You have to field dress the deer, drag it to the nearest clearing (which may not be near at all), get your buddies and a vehicle to help you haul it out of the woods, take it to the registration station and wait in line for the deer to be properly tagged, haul it back to the farm and hoist it off the ground to keep it from being eaten by varmints other than yourself. This all takes time away from napping in your stand.
I have not missed a gun deer season since 1992. For me and hundreds of thousands of other Wisconsin hunters it marks another year, and another opportunity to reconnect with old pals, a chance to spend time in the cold outdoors and maybe a chance to provide some venison to your family and friends. Maybe. In my 18 years of hunting I have shot precisely five deer. Most years I never pull the trigger. For those who love deer hunting, I can say I am one of you. For those who might hate it, I can offer the consolation of being pretty bad at it.
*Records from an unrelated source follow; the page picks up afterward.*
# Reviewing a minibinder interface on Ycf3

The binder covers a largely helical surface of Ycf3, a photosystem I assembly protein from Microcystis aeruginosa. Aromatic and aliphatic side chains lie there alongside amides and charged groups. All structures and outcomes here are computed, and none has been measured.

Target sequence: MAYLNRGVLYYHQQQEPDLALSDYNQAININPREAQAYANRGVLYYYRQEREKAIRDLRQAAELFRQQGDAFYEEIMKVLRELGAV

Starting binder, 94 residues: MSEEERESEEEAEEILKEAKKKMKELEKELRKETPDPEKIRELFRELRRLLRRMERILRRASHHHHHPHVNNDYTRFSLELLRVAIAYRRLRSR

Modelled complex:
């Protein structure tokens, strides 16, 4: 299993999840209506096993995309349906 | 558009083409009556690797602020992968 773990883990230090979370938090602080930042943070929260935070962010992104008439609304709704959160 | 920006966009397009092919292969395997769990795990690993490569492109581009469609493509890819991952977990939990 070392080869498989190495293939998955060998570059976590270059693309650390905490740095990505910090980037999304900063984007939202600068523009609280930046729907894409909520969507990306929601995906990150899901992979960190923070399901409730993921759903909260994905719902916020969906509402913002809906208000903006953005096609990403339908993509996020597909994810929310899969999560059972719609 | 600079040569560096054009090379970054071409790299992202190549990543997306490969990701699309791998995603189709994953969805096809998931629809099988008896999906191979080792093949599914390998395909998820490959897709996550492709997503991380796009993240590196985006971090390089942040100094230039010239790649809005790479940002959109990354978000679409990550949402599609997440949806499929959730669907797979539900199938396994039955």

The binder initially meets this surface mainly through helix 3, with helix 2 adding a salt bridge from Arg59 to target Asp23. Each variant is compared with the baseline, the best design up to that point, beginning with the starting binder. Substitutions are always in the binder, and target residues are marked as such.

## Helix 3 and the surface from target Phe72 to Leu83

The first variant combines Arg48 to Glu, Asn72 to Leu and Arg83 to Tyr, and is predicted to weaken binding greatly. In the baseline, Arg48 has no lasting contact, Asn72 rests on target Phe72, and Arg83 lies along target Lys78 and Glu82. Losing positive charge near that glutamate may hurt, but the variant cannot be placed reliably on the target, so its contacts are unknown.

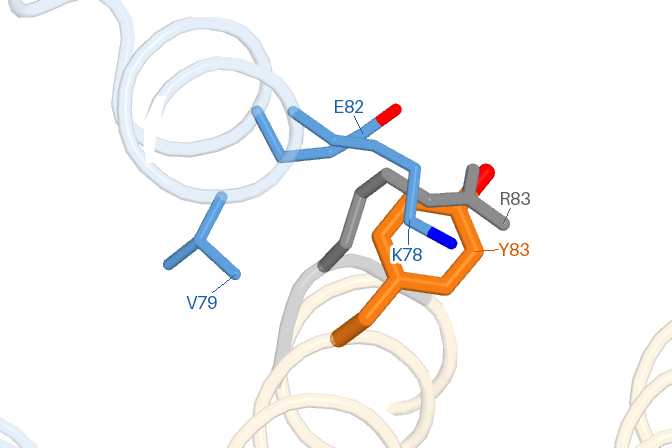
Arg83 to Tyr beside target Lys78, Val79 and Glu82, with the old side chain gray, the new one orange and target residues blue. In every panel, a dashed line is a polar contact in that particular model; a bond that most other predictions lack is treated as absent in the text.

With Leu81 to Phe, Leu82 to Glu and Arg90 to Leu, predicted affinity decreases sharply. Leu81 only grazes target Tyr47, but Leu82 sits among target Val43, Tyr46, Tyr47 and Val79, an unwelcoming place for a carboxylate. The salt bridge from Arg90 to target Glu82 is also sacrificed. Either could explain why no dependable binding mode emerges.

I may be the first Madison Mayor in generations who not only hunts, but will talk about it incessantly. I start thinking about deer hunting in May when I issue my first budget guidelines, because I know that at the end of that endless budget process in November, deer season will begin - the reward for all that work and the salve of solitude as compensation for all the autumn's controversies.
For years there was a protest where people would tie blaze orange-clad manikins to their bumpers and parade around the Capitol Square. In those days, it would not have been good politics for a Mayor of Madison to be a hunter - it's still not for a lot of folks. But since then our understanding of the proper role of hunting in the ecosystem and in our culture has taken hold. After all, another Madisonian, Aldo Leopold, was a hunter. And during my time working for The Nature Conservancy I learned about the damage too many deer can do to native plants, not to mention your car should you encounter one on the highway. And then there's the advent of the local foods movement and the philosophical question of confronting the reality of being a carnivore. If you eat meat, should you really shield yourself from what that means for the animal you're consuming?
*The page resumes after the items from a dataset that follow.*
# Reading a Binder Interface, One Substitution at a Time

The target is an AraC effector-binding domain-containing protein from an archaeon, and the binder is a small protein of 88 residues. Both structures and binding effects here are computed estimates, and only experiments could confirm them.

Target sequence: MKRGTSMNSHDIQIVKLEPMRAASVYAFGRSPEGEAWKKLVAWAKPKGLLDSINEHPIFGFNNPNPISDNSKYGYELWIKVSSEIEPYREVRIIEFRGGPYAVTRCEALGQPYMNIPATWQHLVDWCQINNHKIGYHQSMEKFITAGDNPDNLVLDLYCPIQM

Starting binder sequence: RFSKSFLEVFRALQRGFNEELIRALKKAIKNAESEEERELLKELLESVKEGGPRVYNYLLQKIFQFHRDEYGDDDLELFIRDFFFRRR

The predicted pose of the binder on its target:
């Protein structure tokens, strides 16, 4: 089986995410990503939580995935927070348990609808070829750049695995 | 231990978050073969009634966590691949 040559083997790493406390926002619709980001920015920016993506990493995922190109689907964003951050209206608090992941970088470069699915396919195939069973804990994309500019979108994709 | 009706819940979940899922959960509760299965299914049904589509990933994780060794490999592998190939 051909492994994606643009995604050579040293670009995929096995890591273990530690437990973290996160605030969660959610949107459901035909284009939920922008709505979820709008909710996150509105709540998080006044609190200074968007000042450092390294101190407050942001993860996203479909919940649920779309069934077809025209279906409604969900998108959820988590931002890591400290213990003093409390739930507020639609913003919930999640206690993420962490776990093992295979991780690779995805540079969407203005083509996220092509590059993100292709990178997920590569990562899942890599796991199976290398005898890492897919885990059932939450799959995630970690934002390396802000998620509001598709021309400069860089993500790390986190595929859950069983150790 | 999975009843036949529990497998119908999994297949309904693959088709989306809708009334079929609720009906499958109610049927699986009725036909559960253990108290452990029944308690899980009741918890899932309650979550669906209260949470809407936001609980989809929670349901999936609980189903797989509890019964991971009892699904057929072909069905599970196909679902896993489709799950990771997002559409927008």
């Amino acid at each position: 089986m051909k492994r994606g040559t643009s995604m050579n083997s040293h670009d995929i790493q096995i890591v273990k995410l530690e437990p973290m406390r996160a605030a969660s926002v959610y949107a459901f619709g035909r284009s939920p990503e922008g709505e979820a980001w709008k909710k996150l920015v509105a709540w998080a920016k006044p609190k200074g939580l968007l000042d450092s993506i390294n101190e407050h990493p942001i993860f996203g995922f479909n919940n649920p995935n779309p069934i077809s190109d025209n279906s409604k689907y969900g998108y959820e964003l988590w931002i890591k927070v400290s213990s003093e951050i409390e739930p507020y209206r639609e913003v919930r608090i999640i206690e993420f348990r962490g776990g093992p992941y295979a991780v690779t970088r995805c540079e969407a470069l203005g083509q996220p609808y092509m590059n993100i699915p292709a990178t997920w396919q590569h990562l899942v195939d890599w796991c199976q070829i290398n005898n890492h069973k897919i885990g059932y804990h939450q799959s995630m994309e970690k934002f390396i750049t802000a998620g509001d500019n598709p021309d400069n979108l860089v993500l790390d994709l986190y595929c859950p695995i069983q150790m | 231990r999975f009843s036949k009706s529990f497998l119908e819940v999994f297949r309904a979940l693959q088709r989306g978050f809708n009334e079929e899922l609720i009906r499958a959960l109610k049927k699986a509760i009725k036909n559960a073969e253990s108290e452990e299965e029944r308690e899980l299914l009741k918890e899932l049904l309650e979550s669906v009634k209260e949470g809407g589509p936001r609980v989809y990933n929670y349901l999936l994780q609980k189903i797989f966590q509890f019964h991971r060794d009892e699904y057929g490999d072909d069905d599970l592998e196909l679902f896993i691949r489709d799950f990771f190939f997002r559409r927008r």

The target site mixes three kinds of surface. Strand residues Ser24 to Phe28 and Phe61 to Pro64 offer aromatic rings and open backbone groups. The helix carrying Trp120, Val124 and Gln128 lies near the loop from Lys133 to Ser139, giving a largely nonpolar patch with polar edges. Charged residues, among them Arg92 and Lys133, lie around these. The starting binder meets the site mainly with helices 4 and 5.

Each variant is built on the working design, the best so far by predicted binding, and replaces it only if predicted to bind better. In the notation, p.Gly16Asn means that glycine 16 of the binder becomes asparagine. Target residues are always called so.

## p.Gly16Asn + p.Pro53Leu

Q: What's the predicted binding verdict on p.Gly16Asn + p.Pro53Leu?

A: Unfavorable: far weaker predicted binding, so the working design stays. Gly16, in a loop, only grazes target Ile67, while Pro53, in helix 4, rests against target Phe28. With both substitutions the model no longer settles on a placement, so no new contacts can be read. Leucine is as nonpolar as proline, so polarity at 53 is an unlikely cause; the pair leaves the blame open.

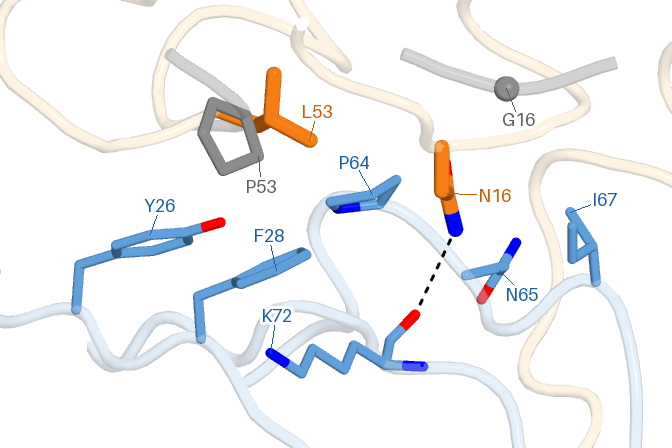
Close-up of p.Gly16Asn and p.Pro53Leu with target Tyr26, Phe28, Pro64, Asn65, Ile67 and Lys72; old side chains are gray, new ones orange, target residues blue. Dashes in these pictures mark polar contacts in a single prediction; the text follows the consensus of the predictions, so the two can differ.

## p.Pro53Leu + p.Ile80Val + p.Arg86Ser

But for me it's not so much about dispatching a deer. It's about the rituals. The long, quiet drive to my friend Jordy's farm north of Richland Center. The Fontana brothers' traditional pheasant casserole for lunch on opening day. The dark beer and cheese and sausage at the end of the day. The steaks Peter McKeever prepares for dinner combined with my morel sauce. The sheepshead around the kitchen table afterwards. The telling of stories from that day's hunt and the telling of stories from previous hunts that you've heard a million times over. The deep contented tiredness you feel as you ease into your cold sleeping bag when the day is done.
But mostly, deer hunting is about the silence. It's unlike anything else in our hyperkinetic lives. You go out to the woods before dawn and your goal is to sit as quiet as you can for about six hours. You take notice of everything. The slowly increasing November light like a curtain being drawn up on a stage. The chickadees flitting up around your stand at first light. You learn to distinguish between the rustling of squirrels in the leaf litter and the thumping of a deer coming your way.
I cannot count on shooting or even seeing a deer every time I go hunting. But I'm assured of long hours in the woods alone with my thoughts. And that's much more than enough.